Work to complete |
When a line in the records contains the string "which", copy that line.

The records |
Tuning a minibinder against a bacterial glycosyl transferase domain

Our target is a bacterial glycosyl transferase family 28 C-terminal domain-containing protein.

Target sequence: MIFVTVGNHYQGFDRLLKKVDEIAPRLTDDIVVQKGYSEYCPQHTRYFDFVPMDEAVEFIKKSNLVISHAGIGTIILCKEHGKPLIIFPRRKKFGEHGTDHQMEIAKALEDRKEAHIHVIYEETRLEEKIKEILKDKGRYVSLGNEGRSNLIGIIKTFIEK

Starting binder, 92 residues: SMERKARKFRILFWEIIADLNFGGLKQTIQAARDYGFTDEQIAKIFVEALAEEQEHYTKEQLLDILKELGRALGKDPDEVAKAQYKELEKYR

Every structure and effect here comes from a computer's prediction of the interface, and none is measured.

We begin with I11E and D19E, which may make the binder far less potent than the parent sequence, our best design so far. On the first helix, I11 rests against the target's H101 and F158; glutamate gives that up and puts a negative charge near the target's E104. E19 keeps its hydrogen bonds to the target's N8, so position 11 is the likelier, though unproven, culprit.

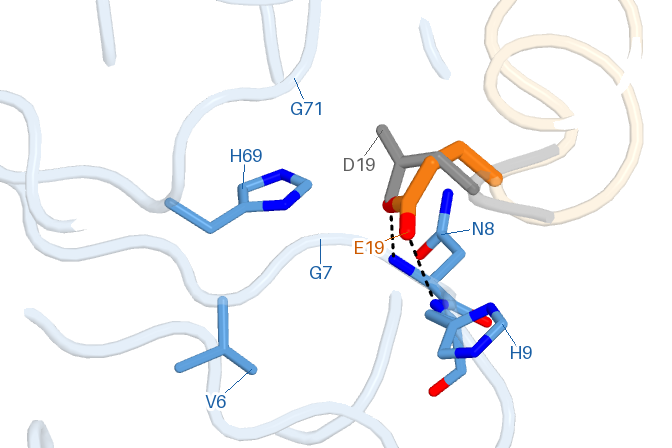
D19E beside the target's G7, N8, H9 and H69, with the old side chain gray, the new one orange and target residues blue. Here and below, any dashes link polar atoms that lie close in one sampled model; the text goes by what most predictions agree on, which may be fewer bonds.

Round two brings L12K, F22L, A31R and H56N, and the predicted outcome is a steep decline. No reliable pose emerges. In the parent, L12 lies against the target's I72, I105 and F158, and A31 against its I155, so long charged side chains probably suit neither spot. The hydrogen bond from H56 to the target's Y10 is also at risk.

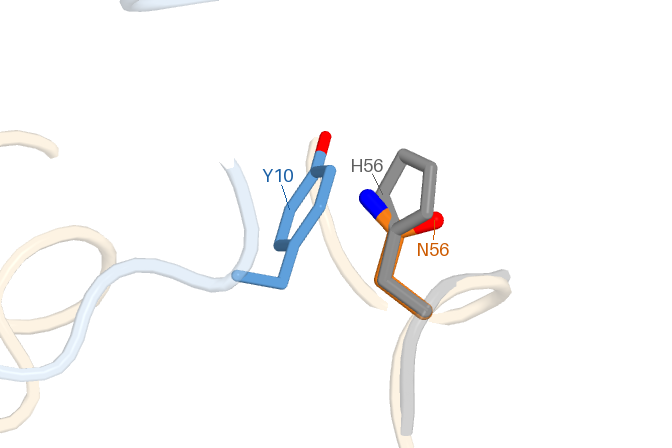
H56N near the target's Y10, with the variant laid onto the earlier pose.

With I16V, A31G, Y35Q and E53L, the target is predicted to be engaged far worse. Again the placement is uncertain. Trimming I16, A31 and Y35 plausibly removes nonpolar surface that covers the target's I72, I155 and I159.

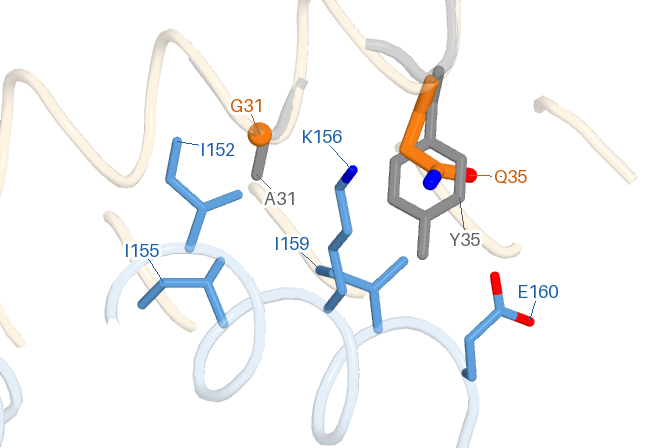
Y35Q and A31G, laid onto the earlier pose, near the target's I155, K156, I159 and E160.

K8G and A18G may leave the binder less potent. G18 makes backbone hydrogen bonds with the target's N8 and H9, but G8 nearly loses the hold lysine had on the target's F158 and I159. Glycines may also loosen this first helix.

Answer to the exercise |
We begin with I11E and D19E, which may make the binder far less potent than the parent sequence, our best design so far. On the first helix, I11 rests against the target's H101 and F158; glutamate gives that up and puts a negative charge near the target's E104. E19 keeps its hydrogen bonds to the target's N8, so position 11 is the likelier, though unproven, culprit.
D19E beside the target's G7, N8, H9 and H69, with the old side chain gray, the new one orange and target residues blue. Here and below, any dashes link polar atoms that lie close in one sampled model; the text goes by what most predictions agree on, which may be fewer bonds.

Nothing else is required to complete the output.